Just because we have an opinion doesn’t mean we need to have a comment or something to say on everything. Proverbs 10:19 says, “In the multitude of words sin is not lacking, but he who restrains his lips is wise.” Or look at James 1:26, “If anyone among you thinks he is religious, and does not bridle his tongue but deceives his own heart, this one’s religion is useless.”

Friends, we need to stop talking about everything like our opinions make us experts. We need to really consider if our limited perspective on a topic or situation adds any real value. For example, my knowing what your job is doesn’t give me enough insight to be an expert on your finances. I don’t know all the variables, and I’m not supposed to. It’s okay not to know everything about everything, and it’s okay not to talk about everything.

Similarly, we need to stop assuming the outcome or status based on our singular, and often incorrect, viewpoint. Just because I didn’t have time to return your call this week doesn’t mean I’m mad at you or don’t like you. So many of us (ahem, me) are guilty of making big assumptions with so very little information.  

In this same vein, the Lord also reminded me of a conversation that I had with my oldest child a couple weeks prior.
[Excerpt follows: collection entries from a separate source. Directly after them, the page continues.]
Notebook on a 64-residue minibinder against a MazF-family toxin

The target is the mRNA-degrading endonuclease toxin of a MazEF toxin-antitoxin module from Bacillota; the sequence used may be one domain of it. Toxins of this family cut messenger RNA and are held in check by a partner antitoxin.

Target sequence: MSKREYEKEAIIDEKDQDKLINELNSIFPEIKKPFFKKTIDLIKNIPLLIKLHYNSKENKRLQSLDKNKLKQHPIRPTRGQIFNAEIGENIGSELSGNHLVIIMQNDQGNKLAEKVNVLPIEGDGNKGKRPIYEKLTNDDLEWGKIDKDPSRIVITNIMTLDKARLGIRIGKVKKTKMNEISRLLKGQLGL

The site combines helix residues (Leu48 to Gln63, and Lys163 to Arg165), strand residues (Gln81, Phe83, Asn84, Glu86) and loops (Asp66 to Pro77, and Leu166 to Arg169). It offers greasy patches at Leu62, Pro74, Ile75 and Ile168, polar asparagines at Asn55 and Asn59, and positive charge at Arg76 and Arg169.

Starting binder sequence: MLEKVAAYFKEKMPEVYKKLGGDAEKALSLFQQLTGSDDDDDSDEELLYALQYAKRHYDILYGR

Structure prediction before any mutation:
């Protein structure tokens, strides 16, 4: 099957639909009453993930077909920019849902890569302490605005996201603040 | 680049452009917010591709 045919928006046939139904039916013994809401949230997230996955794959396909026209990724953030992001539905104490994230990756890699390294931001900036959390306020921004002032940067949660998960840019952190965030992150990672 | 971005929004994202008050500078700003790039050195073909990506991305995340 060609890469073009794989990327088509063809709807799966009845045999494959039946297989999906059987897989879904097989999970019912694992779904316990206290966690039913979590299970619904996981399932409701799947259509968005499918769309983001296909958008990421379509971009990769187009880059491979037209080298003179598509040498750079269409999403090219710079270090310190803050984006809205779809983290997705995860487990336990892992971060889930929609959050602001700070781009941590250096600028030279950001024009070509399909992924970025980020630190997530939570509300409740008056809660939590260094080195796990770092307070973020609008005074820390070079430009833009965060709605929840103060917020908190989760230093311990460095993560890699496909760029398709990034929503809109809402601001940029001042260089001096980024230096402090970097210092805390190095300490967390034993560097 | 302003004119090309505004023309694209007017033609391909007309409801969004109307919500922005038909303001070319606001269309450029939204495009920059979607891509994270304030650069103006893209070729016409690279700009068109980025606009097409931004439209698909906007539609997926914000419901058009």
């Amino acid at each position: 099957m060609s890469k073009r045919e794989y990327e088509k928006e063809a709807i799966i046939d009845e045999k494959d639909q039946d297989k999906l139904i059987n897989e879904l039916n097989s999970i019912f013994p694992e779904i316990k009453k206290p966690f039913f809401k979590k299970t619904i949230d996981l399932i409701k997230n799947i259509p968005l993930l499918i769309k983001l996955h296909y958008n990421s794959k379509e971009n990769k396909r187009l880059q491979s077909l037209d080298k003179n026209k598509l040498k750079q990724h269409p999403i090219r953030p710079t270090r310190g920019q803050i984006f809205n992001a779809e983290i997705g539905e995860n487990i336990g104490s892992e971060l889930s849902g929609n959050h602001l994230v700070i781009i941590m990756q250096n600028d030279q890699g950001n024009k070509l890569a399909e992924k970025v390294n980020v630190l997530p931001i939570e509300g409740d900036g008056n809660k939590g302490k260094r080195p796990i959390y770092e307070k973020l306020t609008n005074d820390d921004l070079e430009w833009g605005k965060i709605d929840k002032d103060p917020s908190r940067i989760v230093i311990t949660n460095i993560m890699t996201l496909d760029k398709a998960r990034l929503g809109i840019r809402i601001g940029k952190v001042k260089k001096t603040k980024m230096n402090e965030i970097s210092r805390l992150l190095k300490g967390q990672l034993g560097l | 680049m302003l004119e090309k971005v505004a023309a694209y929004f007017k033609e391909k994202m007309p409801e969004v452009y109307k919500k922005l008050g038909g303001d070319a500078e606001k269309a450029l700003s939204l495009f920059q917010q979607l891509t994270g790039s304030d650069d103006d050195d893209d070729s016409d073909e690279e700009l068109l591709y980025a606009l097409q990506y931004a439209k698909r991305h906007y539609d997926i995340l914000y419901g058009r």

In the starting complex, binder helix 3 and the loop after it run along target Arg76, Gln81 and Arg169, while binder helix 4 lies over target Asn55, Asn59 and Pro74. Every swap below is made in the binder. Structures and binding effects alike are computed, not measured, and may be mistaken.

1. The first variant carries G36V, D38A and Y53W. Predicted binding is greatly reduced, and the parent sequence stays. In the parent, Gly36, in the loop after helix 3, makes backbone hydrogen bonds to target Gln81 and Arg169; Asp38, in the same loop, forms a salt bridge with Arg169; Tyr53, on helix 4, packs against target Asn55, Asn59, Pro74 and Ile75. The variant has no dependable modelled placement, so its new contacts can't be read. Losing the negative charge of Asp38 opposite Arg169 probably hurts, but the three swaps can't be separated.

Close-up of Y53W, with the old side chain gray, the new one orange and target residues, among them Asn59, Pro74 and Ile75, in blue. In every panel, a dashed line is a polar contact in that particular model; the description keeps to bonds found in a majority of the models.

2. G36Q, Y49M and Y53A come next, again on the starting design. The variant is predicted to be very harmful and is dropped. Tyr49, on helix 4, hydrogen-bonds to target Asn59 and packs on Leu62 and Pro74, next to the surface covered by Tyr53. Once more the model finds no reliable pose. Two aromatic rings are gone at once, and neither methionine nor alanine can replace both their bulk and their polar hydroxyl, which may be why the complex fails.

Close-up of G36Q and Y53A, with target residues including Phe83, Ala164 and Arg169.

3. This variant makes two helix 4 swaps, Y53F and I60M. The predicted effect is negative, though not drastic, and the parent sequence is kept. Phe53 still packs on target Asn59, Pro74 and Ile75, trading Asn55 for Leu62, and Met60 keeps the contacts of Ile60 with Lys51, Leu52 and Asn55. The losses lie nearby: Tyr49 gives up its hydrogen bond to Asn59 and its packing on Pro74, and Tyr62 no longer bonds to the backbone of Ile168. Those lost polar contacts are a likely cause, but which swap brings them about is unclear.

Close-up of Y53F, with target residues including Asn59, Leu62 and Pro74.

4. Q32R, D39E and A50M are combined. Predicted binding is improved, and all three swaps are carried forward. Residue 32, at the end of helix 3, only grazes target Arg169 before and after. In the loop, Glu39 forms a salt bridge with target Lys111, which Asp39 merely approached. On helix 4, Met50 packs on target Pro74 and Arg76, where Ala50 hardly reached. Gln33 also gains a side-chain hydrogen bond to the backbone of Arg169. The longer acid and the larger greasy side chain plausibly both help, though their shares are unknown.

I picked him up from school and as soon as he got in the car, he began to tell me about a rather unfortunate and serious situation involving someone in his grade. I was appalled at the alleged situation as he spilled all the details.
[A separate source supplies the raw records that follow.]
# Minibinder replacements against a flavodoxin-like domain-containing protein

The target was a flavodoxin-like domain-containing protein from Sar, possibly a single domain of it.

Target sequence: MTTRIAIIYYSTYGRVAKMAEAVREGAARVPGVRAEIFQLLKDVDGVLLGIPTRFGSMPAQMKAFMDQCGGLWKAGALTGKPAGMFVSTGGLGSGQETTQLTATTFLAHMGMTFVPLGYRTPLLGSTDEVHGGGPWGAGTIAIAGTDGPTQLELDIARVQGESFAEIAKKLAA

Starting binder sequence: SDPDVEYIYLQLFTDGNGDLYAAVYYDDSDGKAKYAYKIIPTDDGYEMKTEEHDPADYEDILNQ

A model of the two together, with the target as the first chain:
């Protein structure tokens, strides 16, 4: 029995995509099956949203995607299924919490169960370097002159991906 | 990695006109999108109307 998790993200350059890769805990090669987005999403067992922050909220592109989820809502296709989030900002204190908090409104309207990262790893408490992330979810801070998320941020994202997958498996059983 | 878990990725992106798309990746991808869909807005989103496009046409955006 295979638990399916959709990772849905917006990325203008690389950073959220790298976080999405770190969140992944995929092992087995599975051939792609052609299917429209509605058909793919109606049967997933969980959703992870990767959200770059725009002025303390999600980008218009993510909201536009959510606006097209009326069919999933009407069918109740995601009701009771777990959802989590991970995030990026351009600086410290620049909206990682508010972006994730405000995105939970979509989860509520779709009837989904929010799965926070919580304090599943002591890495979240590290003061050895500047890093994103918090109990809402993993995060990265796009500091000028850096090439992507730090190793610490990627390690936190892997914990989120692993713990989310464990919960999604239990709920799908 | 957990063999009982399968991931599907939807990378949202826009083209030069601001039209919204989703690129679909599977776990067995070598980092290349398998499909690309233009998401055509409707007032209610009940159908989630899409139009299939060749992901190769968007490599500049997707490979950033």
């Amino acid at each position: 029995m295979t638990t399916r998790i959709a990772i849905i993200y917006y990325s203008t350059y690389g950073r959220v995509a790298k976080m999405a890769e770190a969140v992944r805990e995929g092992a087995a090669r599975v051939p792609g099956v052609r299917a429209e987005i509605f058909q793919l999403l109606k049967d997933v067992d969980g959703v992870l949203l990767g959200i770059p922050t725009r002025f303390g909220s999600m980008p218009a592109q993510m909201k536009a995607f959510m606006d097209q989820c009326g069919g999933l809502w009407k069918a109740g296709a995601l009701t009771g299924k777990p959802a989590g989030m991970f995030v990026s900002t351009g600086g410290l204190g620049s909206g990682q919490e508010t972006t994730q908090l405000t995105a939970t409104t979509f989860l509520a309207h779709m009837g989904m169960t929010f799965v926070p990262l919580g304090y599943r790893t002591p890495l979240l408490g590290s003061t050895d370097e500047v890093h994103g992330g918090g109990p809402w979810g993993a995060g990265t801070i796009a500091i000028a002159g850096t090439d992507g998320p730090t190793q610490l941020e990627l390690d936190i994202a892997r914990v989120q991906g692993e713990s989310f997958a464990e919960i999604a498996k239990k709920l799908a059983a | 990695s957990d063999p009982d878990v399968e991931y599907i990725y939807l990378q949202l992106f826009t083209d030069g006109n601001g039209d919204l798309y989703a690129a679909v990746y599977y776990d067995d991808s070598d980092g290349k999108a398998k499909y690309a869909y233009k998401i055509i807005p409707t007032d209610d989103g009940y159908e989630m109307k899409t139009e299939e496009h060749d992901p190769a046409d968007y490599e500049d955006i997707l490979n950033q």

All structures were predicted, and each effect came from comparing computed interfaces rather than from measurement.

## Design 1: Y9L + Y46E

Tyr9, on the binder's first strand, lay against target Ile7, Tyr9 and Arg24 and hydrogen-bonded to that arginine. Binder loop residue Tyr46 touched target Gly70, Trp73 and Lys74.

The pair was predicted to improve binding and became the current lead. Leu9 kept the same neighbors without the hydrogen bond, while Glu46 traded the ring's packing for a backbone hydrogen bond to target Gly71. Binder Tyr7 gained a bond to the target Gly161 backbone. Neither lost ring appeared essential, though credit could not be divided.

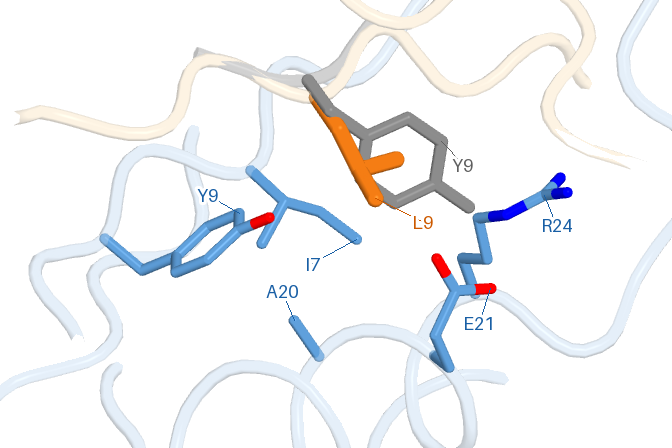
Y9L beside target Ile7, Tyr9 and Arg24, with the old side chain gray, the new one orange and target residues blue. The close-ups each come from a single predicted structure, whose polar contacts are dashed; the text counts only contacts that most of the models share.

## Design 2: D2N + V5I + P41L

When he finished, I asked him how he knew all of this to be true. Well naturally he heard it from other students, and he didn’t know how they knew. I said, “Buddy, I’m going to stop you right here. First, if that’s true, then that makes me very sad. But mostly, we have no idea what the facts are, so we’re not going to talk about it anymore.”

Then we had a little discussion about why we don’t participate in rumors and gossip. Scripture offers plenty on the topic, but I like Proverbs 26:20, “Where there is no wood, the fire goes out; And where there is no talebearer, strife ceases.” NKJV

It can’t spread if no one talks about it. My son and I talked about how important it is to just not share things that are none of our business. Most of us know this, and though it is sometimes easier said than done, we often struggle to not participate.

I pray we each take some time to evaluate the conversations we’re participating in and the knowledge and perspective we’re bringing to them. That often-mentioned filter of “Is it true? Is it kind? Is it necessary?” is spot on. Perhaps we’re best served by taking our firewood and going home.

Comments

  1. Janice M Gifford

    Hello Robyn! Congratulations your new book! I saw the info in the Carlisle newspaper and couldn’t understand why your picture looked familiar. Upon reading your name, I flashed back to my former sweet co-worker, Carol, sharing her little daughter’s latest escapades! I am a former UK Extension agent from Robertson County and enjoyed working with your mom on occasion. You favor her greatly. She would certainly continue to be proud of you!

    1. Post
      Author
  2. Laura

    Robyn, Thank you sharing this post. Such truth in all of it. I know all to well how relationships are hurt from the words we speak. (Is it true? Is it Kind? Is it necessary?) Great self reflection questions to always remember before we speak. Thank you!